Task to carry out — Leaving out every picture, output the records below exactly as they are.

Available records —
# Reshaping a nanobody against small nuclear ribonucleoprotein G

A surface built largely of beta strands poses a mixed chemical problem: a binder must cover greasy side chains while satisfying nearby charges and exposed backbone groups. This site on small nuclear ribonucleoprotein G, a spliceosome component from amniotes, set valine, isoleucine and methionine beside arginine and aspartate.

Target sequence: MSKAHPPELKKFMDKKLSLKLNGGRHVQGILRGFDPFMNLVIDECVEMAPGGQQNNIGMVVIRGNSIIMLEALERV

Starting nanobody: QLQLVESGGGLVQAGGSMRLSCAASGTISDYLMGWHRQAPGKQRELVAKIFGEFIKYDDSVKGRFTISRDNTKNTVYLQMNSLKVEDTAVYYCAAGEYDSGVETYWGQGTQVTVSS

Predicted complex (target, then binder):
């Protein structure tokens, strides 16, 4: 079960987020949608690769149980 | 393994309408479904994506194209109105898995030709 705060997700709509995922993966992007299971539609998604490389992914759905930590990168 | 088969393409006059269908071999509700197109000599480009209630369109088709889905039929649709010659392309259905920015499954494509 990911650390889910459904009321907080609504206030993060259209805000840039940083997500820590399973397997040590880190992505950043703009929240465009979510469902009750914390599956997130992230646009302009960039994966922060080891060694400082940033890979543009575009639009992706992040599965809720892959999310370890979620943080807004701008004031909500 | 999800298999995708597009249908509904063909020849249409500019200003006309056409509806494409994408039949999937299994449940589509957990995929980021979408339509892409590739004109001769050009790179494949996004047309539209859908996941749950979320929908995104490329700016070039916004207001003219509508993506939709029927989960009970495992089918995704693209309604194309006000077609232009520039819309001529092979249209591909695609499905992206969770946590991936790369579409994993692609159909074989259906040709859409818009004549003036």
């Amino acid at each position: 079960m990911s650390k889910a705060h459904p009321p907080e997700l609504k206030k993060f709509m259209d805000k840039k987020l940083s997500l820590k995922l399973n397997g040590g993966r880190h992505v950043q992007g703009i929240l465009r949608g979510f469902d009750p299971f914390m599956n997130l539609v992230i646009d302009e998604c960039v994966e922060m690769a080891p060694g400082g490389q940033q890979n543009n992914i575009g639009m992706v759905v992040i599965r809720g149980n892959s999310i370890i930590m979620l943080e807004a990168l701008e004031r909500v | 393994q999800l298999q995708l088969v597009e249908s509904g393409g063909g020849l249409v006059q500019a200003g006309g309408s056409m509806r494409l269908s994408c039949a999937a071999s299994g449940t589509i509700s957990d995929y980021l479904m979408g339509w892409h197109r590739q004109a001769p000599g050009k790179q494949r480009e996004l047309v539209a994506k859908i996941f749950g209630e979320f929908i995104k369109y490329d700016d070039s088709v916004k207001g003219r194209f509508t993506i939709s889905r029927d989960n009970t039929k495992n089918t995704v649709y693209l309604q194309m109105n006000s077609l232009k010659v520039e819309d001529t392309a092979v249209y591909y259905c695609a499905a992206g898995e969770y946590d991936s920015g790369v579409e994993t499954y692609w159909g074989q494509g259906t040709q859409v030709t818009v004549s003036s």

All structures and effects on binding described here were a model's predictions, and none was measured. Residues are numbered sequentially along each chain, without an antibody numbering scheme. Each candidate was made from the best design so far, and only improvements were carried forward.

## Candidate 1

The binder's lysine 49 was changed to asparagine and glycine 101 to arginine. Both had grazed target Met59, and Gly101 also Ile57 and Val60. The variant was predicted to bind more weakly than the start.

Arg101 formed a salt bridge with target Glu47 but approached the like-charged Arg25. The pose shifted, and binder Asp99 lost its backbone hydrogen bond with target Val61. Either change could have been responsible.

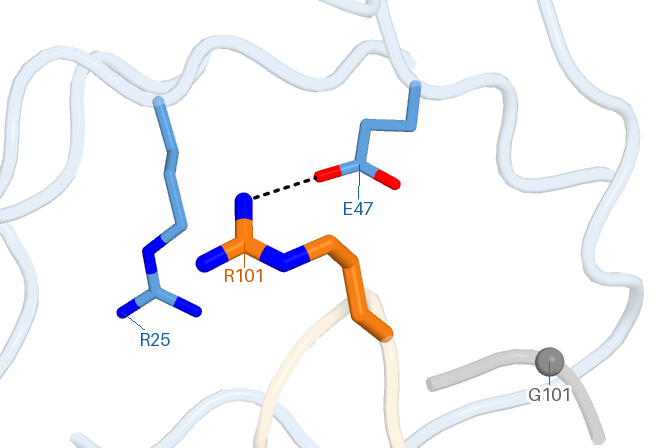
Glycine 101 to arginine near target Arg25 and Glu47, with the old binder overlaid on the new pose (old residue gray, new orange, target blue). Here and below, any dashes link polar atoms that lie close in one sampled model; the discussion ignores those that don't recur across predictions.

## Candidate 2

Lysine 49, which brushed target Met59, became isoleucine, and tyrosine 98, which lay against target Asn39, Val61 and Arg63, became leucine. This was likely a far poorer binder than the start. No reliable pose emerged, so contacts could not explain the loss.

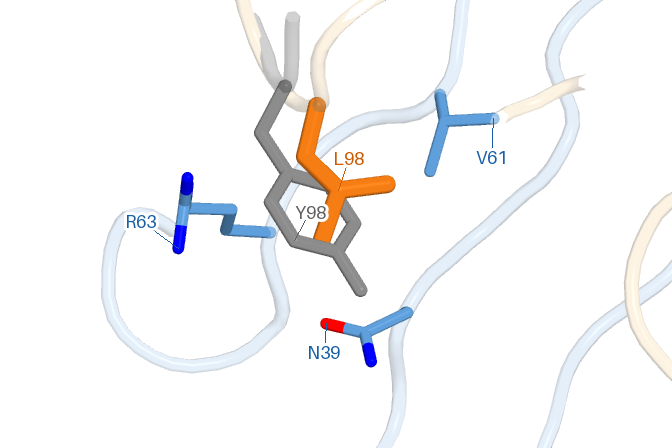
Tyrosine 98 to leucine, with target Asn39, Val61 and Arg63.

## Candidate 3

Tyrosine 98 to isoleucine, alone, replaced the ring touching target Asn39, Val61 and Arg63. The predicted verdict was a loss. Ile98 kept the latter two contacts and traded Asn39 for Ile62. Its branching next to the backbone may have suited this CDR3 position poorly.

Answer to this exercise —
# Reshaping a nanobody against small nuclear ribonucleoprotein G

A surface built largely of beta strands poses a mixed chemical problem: a binder must cover greasy side chains while satisfying nearby charges and exposed backbone groups. This site on small nuclear ribonucleoprotein G, a spliceosome component from amniotes, set valine, isoleucine and methionine beside arginine and aspartate.

Target sequence: MSKAHPPELKKFMDKKLSLKLNGGRHVQGILRGFDPFMNLVIDECVEMAPGGQQNNIGMVVIRGNSIIMLEALERV

Starting nanobody: QLQLVESGGGLVQAGGSMRLSCAASGTISDYLMGWHRQAPGKQRELVAKIFGEFIKYDDSVKGRFTISRDNTKNTVYLQMNSLKVEDTAVYYCAAGEYDSGVETYWGQGTQVTVSS

Predicted complex (target, then binder):
């Protein structure tokens, strides 16, 4: 079960987020949608690769149980 | 393994309408479904994506194209109105898995030709 705060997700709509995922993966992007299971539609998604490389992914759905930590990168 | 088969393409006059269908071999509700197109000599480009209630369109088709889905039929649709010659392309259905920015499954494509 990911650390889910459904009321907080609504206030993060259209805000840039940083997500820590399973397997040590880190992505950043703009929240465009979510469902009750914390599956997130992230646009302009960039994966922060080891060694400082940033890979543009575009639009992706992040599965809720892959999310370890979620943080807004701008004031909500 | 999800298999995708597009249908509904063909020849249409500019200003006309056409509806494409994408039949999937299994449940589509957990995929980021979408339509892409590739004109001769050009790179494949996004047309539209859908996941749950979320929908995104490329700016070039916004207001003219509508993506939709029927989960009970495992089918995704693209309604194309006000077609232009520039819309001529092979249209591909695609499905992206969770946590991936790369579409994993692609159909074989259906040709859409818009004549003036």
């Amino acid at each position: 079960m990911s650390k889910a705060h459904p009321p907080e997700l609504k206030k993060f709509m259209d805000k840039k987020l940083s997500l820590k995922l399973n397997g040590g993966r880190h992505v950043q992007g703009i929240l465009r949608g979510f469902d009750p299971f914390m599956n997130l539609v992230i646009d302009e998604c960039v994966e922060m690769a080891p060694g400082g490389q940033q890979n543009n992914i575009g639009m992706v759905v992040i599965r809720g149980n892959s999310i370890i930590m979620l943080e807004a990168l701008e004031r909500v | 393994q999800l298999q995708l088969v597009e249908s509904g393409g063909g020849l249409v006059q500019a200003g006309g309408s056409m509806r494409l269908s994408c039949a999937a071999s299994g449940t589509i509700s957990d995929y980021l479904m979408g339509w892409h197109r590739q004109a001769p000599g050009k790179q494949r480009e996004l047309v539209a994506k859908i996941f749950g209630e979320f929908i995104k369109y490329d700016d070039s088709v916004k207001g003219r194209f509508t993506i939709s889905r029927d989960n009970t039929k495992n089918t995704v649709y693209l309604q194309m109105n006000s077609l232009k010659v520039e819309d001529t392309a092979v249209y591909y259905c695609a499905a992206g898995e969770y946590d991936s920015g790369v579409e994993t499954y692609w159909g074989q494509g259906t040709q859409v030709t818009v004549s003036s």

All structures and effects on binding described here were a model's predictions, and none was measured. Residues are numbered sequentially along each chain, without an antibody numbering scheme. Each candidate was made from the best design so far, and only improvements were carried forward.

## Candidate 1

The binder's lysine 49 was changed to asparagine and glycine 101 to arginine. Both had grazed target Met59, and Gly101 also Ile57 and Val60. The variant was predicted to bind more weakly than the start.

Arg101 formed a salt bridge with target Glu47 but approached the like-charged Arg25. The pose shifted, and binder Asp99 lost its backbone hydrogen bond with target Val61. Either change could have been responsible.

Glycine 101 to arginine near target Arg25 and Glu47, with the old binder overlaid on the new pose (old residue gray, new orange, target blue). Here and below, any dashes link polar atoms that lie close in one sampled model; the discussion ignores those that don't recur across predictions.

## Candidate 2

Lysine 49, which brushed target Met59, became isoleucine, and tyrosine 98, which lay against target Asn39, Val61 and Arg63, became leucine. This was likely a far poorer binder than the start. No reliable pose emerged, so contacts could not explain the loss.

Tyrosine 98 to leucine, with target Asn39, Val61 and Arg63.

## Candidate 3

Tyrosine 98 to isoleucine, alone, replaced the ring touching target Asn39, Val61 and Arg63. The predicted verdict was a loss. Ile98 kept the latter two contacts and traded Asn39 for Ile62. Its branching next to the backbone may have suited this CDR3 position poorly.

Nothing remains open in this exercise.